After the ballot, the 329 members of parliament elected from party lists will be tasked with forming a government and electing a prime minister and president.
Following the 2003 US-led invasion and the fall of Saddam Hussein, Iraq held its first general election in January 2005, selecting a national assembly tasked with drafting a new constitution.
It then held parliamentary elections in December 2005, with two subsequent polls in 2010 and 2014.
Here is what you need to know about Iraq’s 2018 parliamentary elections:
Voters
Nearly 24.5 million of Iraq’s roughly 38 million people are registered to vote. They are spread out across 18 provinces.
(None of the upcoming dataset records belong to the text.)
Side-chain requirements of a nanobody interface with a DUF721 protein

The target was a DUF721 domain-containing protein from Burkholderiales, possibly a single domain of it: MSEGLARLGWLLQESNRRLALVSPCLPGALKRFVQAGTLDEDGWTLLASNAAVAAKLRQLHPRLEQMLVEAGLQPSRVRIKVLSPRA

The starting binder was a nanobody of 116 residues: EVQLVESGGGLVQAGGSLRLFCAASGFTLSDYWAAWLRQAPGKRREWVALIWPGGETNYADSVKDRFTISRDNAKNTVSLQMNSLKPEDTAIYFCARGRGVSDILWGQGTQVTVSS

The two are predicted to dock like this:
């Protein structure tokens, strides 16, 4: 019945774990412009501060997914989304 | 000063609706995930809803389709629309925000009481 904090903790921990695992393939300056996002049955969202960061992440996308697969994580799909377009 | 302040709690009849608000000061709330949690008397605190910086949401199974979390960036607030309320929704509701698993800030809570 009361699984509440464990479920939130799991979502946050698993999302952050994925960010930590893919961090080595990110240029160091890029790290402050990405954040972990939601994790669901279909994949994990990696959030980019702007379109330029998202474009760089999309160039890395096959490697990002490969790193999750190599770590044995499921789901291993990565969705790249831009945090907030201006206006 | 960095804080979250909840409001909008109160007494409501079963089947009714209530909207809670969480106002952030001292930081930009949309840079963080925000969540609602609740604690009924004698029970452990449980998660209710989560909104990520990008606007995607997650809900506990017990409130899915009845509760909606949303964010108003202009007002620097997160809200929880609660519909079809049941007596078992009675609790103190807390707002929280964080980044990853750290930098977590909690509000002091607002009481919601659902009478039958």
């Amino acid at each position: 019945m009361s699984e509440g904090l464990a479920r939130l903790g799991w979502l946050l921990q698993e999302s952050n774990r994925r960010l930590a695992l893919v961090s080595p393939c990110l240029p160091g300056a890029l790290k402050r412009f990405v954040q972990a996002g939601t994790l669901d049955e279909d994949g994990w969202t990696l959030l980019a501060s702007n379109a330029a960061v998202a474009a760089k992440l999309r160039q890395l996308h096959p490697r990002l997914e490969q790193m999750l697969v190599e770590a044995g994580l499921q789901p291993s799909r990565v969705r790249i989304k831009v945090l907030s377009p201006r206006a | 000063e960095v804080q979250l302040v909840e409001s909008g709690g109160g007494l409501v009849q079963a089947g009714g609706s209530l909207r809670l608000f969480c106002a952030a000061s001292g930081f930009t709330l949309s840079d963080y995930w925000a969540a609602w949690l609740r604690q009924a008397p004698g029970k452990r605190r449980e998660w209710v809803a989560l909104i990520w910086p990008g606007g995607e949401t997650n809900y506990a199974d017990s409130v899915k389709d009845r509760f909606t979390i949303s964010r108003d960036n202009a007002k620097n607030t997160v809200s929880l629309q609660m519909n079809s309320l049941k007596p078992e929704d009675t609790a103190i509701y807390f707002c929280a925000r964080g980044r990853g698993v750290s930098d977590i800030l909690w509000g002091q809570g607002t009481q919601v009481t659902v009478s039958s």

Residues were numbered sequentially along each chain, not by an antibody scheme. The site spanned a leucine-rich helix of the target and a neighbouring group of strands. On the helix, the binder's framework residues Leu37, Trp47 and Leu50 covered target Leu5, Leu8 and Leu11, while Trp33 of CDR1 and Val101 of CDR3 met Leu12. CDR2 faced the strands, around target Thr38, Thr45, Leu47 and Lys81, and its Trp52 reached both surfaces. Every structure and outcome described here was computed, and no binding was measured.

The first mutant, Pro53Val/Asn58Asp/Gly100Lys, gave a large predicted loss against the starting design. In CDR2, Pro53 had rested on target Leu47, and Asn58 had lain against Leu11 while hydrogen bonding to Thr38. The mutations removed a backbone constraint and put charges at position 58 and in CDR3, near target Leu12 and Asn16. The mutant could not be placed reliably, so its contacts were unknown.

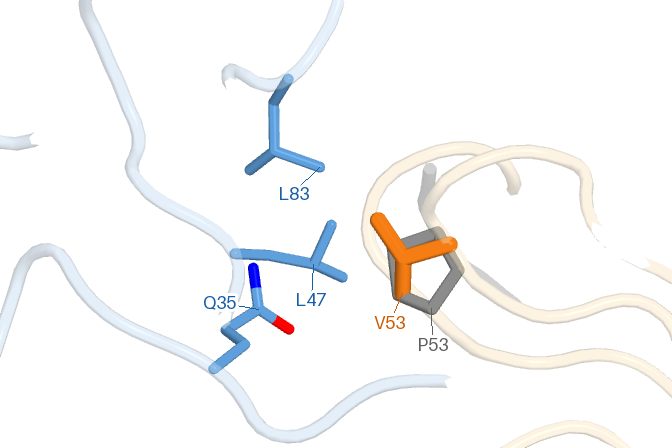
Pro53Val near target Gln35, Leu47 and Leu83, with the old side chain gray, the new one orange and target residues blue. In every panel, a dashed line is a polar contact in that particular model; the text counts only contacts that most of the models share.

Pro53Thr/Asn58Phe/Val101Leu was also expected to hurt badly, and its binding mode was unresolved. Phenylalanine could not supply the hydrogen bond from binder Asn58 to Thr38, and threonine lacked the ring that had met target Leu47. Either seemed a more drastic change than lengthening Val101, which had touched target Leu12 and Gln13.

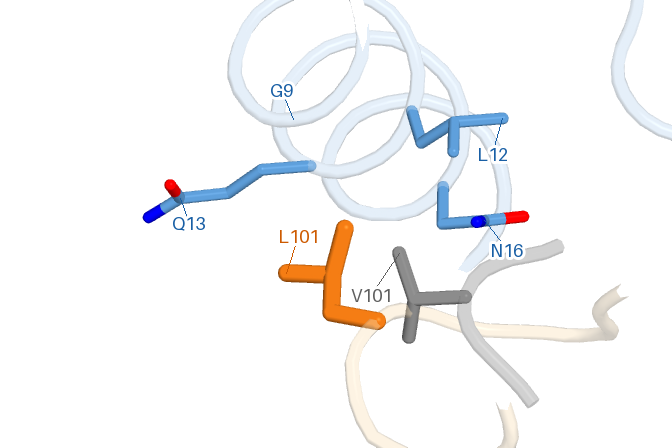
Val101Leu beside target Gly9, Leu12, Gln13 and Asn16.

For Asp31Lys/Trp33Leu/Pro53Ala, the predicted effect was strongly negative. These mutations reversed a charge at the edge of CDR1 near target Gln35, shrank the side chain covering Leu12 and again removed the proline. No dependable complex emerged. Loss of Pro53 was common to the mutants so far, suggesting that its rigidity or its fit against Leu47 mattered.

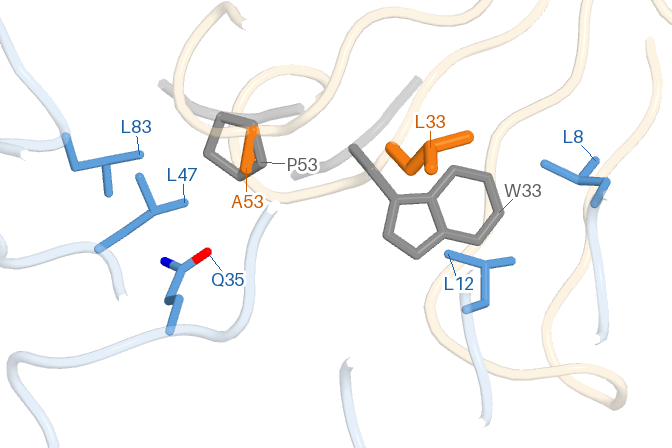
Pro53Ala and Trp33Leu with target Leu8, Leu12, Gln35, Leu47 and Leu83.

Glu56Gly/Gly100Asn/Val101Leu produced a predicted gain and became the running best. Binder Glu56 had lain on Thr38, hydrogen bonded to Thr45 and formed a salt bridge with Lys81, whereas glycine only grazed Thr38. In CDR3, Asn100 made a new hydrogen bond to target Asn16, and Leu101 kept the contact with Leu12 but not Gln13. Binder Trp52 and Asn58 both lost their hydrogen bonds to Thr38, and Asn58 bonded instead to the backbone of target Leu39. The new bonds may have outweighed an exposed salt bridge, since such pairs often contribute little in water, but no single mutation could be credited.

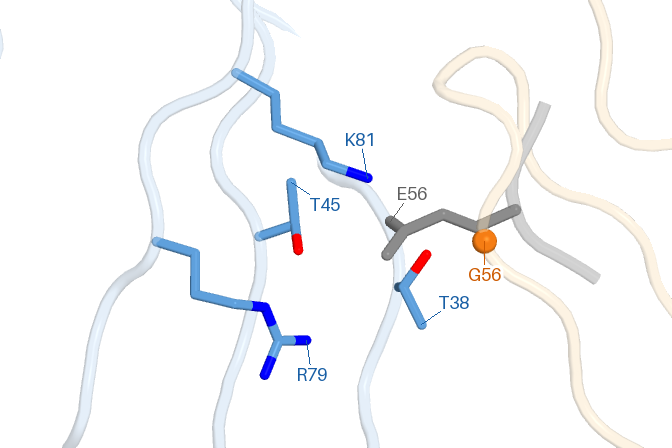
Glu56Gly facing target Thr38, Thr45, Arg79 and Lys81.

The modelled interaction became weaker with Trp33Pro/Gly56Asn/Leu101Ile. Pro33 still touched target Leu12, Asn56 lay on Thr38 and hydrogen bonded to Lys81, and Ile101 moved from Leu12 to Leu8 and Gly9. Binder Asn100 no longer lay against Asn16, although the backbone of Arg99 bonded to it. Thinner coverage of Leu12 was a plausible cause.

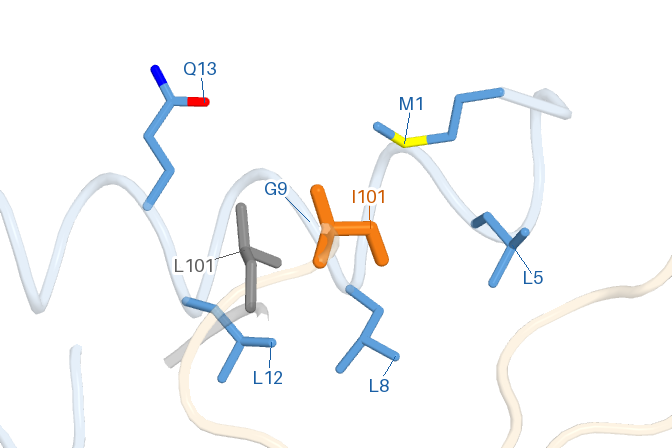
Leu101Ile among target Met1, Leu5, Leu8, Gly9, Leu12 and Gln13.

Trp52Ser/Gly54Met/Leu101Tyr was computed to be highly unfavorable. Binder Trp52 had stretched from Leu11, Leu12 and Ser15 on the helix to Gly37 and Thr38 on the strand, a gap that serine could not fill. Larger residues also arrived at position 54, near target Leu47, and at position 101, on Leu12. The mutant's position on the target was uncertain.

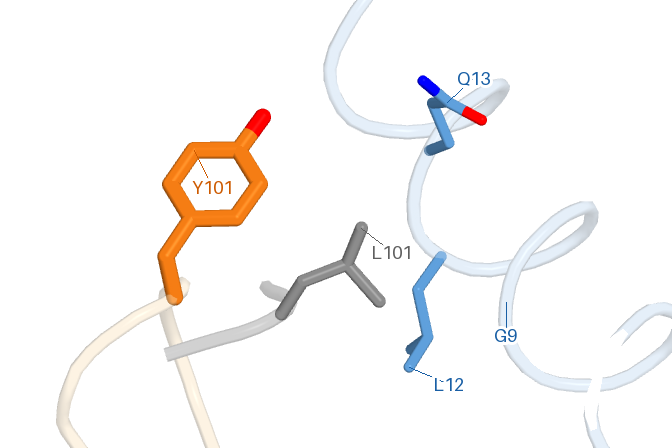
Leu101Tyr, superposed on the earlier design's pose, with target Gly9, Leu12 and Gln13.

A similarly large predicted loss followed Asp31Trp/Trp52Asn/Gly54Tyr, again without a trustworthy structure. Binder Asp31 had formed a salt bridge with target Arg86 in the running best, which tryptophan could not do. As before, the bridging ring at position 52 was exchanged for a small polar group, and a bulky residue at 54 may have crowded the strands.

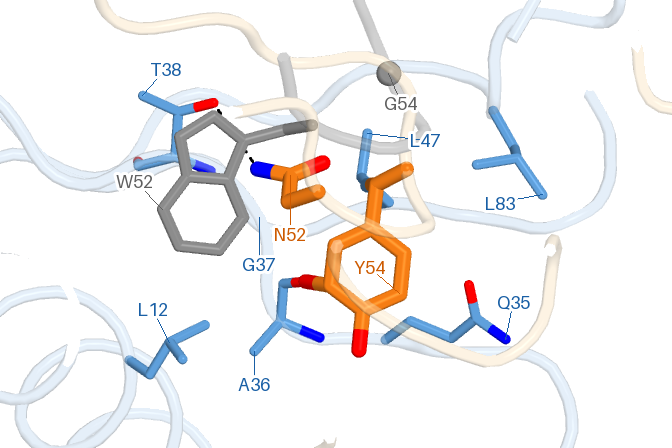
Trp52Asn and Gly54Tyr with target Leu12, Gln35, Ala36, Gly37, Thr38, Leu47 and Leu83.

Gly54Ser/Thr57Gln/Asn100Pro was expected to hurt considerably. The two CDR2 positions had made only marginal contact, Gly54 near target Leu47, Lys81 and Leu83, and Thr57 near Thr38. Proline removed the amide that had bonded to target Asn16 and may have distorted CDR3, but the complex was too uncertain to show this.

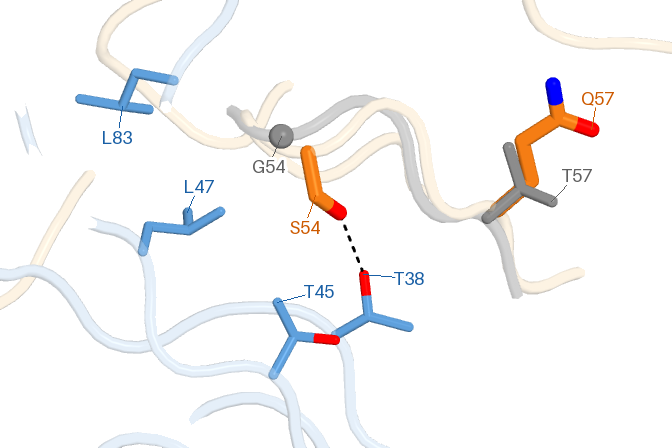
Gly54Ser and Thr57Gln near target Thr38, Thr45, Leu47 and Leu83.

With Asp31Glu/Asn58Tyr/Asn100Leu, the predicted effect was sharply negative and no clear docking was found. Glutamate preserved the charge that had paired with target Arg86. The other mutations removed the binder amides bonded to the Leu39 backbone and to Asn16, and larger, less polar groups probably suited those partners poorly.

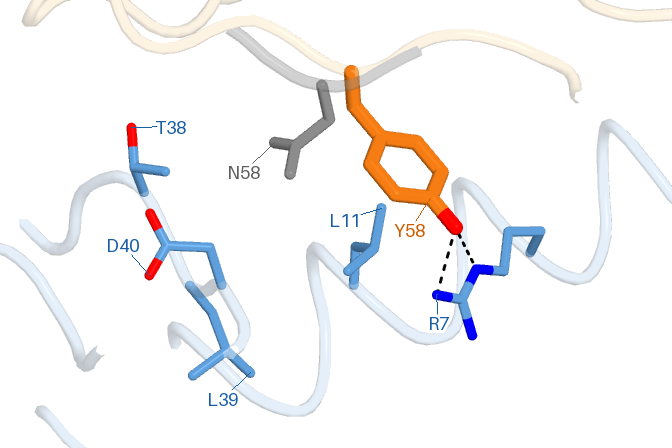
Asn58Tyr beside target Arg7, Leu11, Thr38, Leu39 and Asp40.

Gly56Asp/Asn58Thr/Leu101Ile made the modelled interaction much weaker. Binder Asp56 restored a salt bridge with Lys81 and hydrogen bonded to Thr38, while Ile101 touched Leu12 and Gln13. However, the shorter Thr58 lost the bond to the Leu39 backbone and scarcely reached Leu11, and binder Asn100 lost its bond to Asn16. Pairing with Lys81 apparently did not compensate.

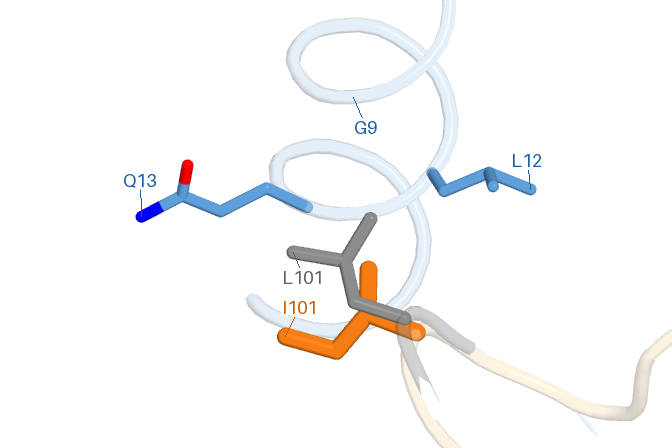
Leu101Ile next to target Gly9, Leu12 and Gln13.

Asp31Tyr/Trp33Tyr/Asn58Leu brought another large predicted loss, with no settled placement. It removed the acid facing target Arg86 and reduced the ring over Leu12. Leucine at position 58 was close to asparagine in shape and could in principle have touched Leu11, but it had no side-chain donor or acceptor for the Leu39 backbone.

Voters can cast their ballots at 8,959 polling stations across the country, all of which are equipped for electronic voting.
According to Iraqi authorities, nearly 11 million biometric identity cards have been distributed to authenticate identities.
The 285,564 internal refugees eligible to vote can do so in one of 166 polling stations in 70 camps spread across eight provinces in the country.
Voters will select party lists and seats will be divided up according to the number of votes each list secures.
Polling for Iraq’s roughly one million security force personnel and the one million voters living abroad was held ahead of the main election day.
Candidates
There are 6,990 candidates, including 2,011 women, set to run in the polls.
They will be competing for 329 seats, including nine reserved for minorities — Christians, Shabaks, Yazidis, Mandeans and Fayli Kurds — and 83 for women.
Candidates, selected based on their position in the party, will be elected to four-year terms in parliament.
There are 87 party lists in this year’s election.
The main lists are as follows:
– VICTORY ALLIANCE, led by incumbent Prime Minister Haider al-Abadi.
This year, for the first time since the fall of Saddam Hussein in 2003, the ranks of the executed leader’s oldest opponents, the Shiite Dawa Party, are divided.
Abadi, a key figure in the Dawa Party, has put together a list composed largely of civil society personalities that cross sectarian lines.
– CONQUEST ALLIANCE, led by Hadi al-Ameri, head of the Badr organization and a leader of the mostly Shiite Hashed al-Shaabi paramilitary units, which played a key role in rolling back Islamic State (IS) group jihadists.
His candidates officially quit their military roles to run for office.
– RULE OF LAW ALLIANCE, led by former prime minister Nuri al-Maliki.
This list relies principally on the Dawa Party, which Maliki heads.
But while it is popular with public servants hired under his mandate, the list suffers from criticisms aimed at Maliki because IS seized one-third of the country under his watch.
– MARCHING TOWARDS REFORM, an unprecedented alliance between Shiite leader Moqtada Sadr and communists.
It includes mostly secular groups including the Iraqi Communist Party and Istiqama (Arabic for righteousness), a party of technocrats backed by Sadr, who suspended his Ahrar bloc and called on his 33 ministers not to run in the polls.
– Sunnis appear on several lists. The main list, “The National Alliance”, is led by Vice President Iyad Allawi — a Shiite who presents himself as secular — and Sunni head of parliament Salim al-Juburi.
Weakened after three years of IS rule, Sunnis could be the biggest losers in this year’s elections.
– KURDS will head to polls with divided ranks to fill their northern autonomous region’s 46 seats, two of which are reserved for Christians.
The main Kurdish parties are the Kurdistan Democratic Party (KDP) and the Kurdistan Patriotic Union (PUK).
There are also three opposition parties: the main Jamaa Islamiya, the newly created New Generation movement, and Goran (Kurdish for the change).